O que seria do verde se todos gostassem do amarelo?

Por Rita Durigan

Eu sei que o que está em questão no Brasil vai muito além de um gosto pessoal. Ou deveria. Mas não vou escrever sobre política, nem tomar partido. Só resolvi compartilhar minha experiência como mulher e mãe em meio aos últimos acontecimentos no Brasil.

Ontem foi um dia tenso. Eu queria ler tudo o que publicavam os jornais e postavam as pessoas, assistir aos vídeos, ouvir aos áudios. Evitei me expor muito nas redes sociais, até porque eu nem sempre sabia o que dizer. Mas eu queria ouvir pessoas mais próximas ao telefone, falar também. Eu não conseguia silenciar minha angústia e ansiedade.

As coisas pareciam mudar ai no Brasil e aqui dentro de mim numa velocidade maior do que minha mente e coração eram capazes de acompanhar. Terminei o dia exausta. Perdida. E triste.

Hoje, depois de uma noite de sono pesado – eu apaguei -, acordei sem a dor de cabeça do dia anterior, mas com uma estranha sensação de desarranjo emocional. Percebi que eu estava assustada e, ao contrário de ontem quando minhas vítimas eram os outros, dessa vez era comigo mesma. Assustada com minha capacidade de julgar, tomar partido e de odiar pessoas e suas opiniões diferentes das minhas. Assustada com as vezes que me exaltei lendo ou comentando a posição de alguém. E pela sensação de que, na maior parte do tempo, me sentia mais confortável espiando tudo em cima do muro.

Me lembrei das muitas vezes que minha filha tentou me tirar do universo em que me meti ontem, que pra ela deve ter parecido uma bolha inacessível. Das vezes que me chamou pra brincar e obteve no máximo meu “agora não”. E essa lembrança me doeu. Porque ela sabia que tinha algo bem estranho em mim, mas não tinha ideia de que. Pode até ter achado que era com ela. Crianças pensam assim, eu sei. E ontem ela deitou em sua caminha e adormeceu sem me chamar para dar a mamadeira, ficar ao lado dela, rezar pra Mãezinha e o Papai do Céu e contar suas historinhas preferidas. Ela simplesmente apagou. Exausta. Talvez mais do que eu. E sem saber o que estava acontecendo.

Eu acredito que crianças mereçam explicação pra tudo. Na linguagem delas, de forma compreensível para cada idade. Elas são parte de nossas vidas e tem direito de entender o que muda nosso humor e nossas atitudes. Afinal, são diretamente afetadas por isso. Mas desta vez eu me calei. Eu não sabia o que dizer.

Hoje eu a abracei e percebi que ela ficou feliz em me reencontrar. Brincamos um pouco e, quando me senti mais leve, falei sobre ontem.
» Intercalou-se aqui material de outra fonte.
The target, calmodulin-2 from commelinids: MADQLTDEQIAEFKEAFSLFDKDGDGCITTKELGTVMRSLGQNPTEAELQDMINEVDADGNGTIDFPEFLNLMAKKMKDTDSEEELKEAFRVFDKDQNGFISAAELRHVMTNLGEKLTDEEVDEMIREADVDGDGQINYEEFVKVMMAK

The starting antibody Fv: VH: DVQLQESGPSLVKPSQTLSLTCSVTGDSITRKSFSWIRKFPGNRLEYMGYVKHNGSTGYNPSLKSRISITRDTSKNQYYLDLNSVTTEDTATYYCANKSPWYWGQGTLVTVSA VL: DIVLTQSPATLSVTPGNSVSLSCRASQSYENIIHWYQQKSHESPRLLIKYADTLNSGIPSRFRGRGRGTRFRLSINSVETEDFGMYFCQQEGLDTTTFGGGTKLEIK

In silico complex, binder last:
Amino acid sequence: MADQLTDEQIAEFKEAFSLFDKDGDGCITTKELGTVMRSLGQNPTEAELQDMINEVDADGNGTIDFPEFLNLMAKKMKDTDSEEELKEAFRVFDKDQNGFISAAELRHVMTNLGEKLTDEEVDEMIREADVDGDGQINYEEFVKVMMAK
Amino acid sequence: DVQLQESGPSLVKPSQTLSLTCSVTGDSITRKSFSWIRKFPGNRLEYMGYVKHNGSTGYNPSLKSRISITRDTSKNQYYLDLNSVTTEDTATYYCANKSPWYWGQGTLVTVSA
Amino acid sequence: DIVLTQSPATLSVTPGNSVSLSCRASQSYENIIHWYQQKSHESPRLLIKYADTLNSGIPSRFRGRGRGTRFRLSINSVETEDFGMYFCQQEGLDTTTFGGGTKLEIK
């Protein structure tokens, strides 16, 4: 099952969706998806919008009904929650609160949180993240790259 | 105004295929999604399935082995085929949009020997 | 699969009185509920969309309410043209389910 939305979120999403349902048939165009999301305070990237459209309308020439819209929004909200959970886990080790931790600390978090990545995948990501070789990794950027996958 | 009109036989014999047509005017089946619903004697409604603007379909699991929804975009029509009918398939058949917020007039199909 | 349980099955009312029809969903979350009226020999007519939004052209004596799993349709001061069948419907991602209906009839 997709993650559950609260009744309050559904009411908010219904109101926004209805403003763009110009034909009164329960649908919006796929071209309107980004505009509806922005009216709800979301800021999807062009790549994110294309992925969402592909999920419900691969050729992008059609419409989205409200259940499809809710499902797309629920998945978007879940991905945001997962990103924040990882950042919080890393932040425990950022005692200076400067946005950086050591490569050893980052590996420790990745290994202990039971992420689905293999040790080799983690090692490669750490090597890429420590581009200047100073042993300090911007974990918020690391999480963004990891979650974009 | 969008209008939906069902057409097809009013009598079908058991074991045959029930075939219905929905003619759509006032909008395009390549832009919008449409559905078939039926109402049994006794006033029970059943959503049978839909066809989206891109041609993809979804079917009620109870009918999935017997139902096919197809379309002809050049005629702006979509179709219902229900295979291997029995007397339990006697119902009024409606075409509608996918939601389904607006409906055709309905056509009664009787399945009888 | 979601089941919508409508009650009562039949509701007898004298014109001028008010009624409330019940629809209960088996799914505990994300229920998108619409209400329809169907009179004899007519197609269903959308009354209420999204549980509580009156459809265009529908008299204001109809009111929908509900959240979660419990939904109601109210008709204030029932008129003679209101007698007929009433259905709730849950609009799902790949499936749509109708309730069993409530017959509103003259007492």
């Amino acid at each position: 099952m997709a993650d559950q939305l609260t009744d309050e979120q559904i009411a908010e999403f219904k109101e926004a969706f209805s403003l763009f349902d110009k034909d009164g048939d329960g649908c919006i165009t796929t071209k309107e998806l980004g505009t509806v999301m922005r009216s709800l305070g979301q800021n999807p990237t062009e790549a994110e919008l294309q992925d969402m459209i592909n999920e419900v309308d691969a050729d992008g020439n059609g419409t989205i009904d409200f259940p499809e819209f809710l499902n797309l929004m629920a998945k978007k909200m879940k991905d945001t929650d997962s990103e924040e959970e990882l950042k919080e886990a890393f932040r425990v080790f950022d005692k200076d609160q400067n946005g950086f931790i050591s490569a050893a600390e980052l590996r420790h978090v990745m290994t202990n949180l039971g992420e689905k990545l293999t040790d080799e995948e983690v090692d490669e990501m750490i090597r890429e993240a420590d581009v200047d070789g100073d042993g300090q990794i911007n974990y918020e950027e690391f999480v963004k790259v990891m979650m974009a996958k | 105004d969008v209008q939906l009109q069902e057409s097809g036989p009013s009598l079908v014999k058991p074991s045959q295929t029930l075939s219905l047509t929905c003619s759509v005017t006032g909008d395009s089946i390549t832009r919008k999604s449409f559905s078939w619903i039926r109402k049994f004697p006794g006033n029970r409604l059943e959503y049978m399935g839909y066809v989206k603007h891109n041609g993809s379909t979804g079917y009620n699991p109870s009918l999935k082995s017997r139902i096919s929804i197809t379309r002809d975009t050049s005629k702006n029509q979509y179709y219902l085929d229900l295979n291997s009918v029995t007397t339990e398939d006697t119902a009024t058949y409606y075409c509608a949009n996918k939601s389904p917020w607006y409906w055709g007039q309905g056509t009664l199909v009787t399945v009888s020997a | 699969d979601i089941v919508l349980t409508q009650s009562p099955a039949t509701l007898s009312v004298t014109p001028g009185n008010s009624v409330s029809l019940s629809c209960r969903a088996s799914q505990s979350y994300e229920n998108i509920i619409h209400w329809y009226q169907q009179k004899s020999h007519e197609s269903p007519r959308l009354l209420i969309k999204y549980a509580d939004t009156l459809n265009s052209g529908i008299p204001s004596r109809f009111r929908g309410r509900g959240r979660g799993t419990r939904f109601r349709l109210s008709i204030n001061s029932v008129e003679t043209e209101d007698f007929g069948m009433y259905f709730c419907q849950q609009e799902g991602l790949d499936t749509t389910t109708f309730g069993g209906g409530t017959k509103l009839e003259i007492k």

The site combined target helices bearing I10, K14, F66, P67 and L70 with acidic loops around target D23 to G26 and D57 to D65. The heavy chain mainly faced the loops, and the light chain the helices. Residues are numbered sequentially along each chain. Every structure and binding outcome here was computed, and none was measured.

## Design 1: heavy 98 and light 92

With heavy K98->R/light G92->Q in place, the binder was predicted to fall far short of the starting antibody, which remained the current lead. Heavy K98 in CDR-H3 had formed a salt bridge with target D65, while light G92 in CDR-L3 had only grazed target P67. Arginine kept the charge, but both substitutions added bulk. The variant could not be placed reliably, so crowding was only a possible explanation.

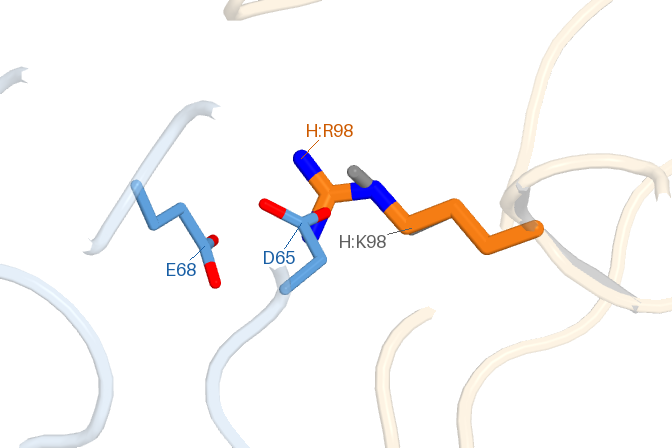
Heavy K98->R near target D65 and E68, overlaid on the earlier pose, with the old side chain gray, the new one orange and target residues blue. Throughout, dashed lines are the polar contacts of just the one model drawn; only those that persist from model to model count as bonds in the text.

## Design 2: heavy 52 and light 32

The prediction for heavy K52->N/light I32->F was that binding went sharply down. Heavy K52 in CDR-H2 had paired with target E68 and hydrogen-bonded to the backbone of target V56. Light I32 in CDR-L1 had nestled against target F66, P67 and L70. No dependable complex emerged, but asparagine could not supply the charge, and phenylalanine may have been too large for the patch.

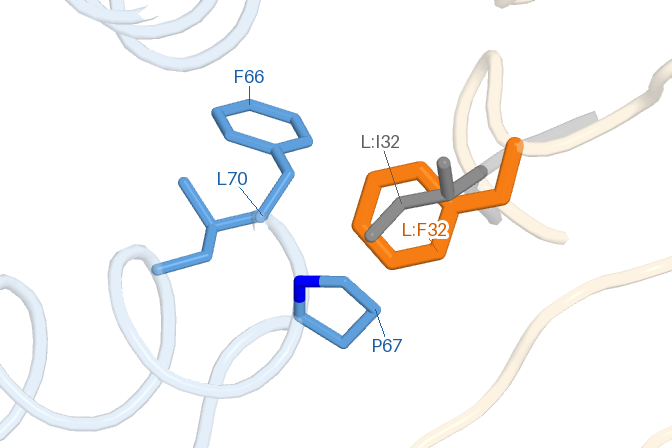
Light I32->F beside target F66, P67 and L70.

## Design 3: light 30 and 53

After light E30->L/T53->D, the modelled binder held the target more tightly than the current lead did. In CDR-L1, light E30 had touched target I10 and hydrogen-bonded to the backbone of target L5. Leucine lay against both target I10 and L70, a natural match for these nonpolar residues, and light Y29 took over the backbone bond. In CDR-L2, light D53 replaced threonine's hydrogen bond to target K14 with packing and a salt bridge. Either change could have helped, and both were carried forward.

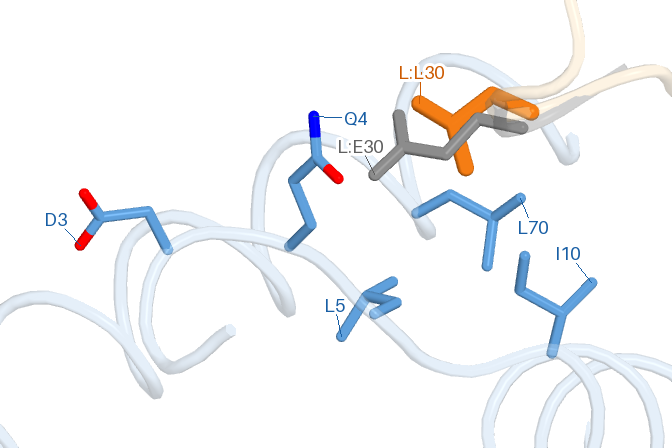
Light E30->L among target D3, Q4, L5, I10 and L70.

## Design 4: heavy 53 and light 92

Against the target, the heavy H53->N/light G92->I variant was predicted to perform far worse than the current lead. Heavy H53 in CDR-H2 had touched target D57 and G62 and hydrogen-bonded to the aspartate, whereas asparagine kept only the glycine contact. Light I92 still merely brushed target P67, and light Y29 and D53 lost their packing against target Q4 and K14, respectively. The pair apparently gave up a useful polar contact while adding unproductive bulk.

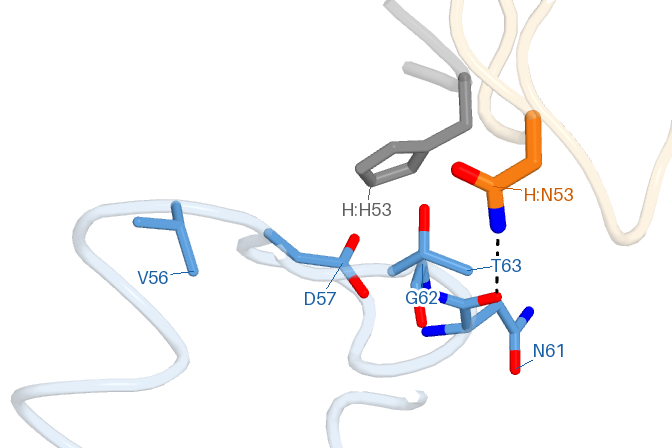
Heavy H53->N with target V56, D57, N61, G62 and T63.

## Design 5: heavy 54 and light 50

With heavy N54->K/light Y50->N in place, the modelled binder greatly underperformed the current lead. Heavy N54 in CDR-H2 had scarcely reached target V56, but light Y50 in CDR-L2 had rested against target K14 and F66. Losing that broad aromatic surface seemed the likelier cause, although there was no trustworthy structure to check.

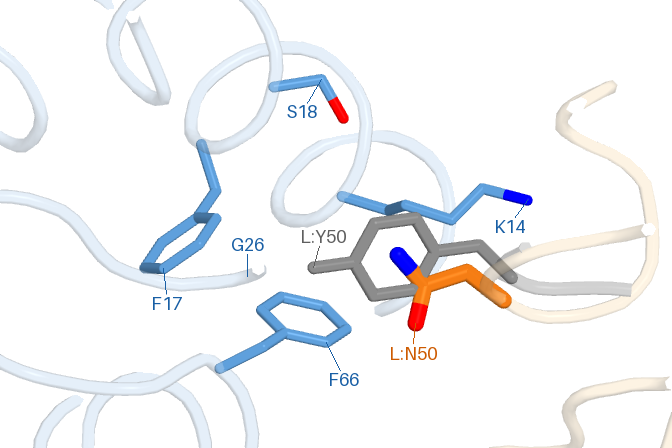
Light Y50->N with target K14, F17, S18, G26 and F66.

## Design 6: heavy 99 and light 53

Que foi um dia de muita confusão no Brasil, o país onde a gente nasceu e onde mora a nossa família – ela sabe disso, mas gosto sempre de reforçar. Que muita gente brigou, ficou triste e muita gente estava sofrendo. Só isso. E pedi desculpas por ter estado tão agitada. Disse que a gente precisava rezar pelo Brasil e ela concordou: “a noite a gente reza pro Papai do Céu, Mamãe”.

Sim, a noite a gente reza, filha. A gente reza para que a gente possa sempre pensar mais e falar menos. Viver mais e sofrer menos. Respeitar mais e agredir menos. Amar mais e odiar menos.

A gente reza para que tudo dê certo por lá. Pra que as pessoas possam se respeitar mais. Não ajam apenas pela emoção. Que apareçam planos pra nação. Que quando chegar a hora de te contar com detalhes o que está acontecendo agora, eu consiga ser imparcial para que você tire suas próprias conclusões. E que a gente se respeite se pensar diferente. E que até lá o Brasil viva tempos de paz e prosperidade. Ordem e progresso. Independentemente de quem esteja no poder. Porque toda vez que a gente sente saudades de casa, é do Brasil que a gente está falando.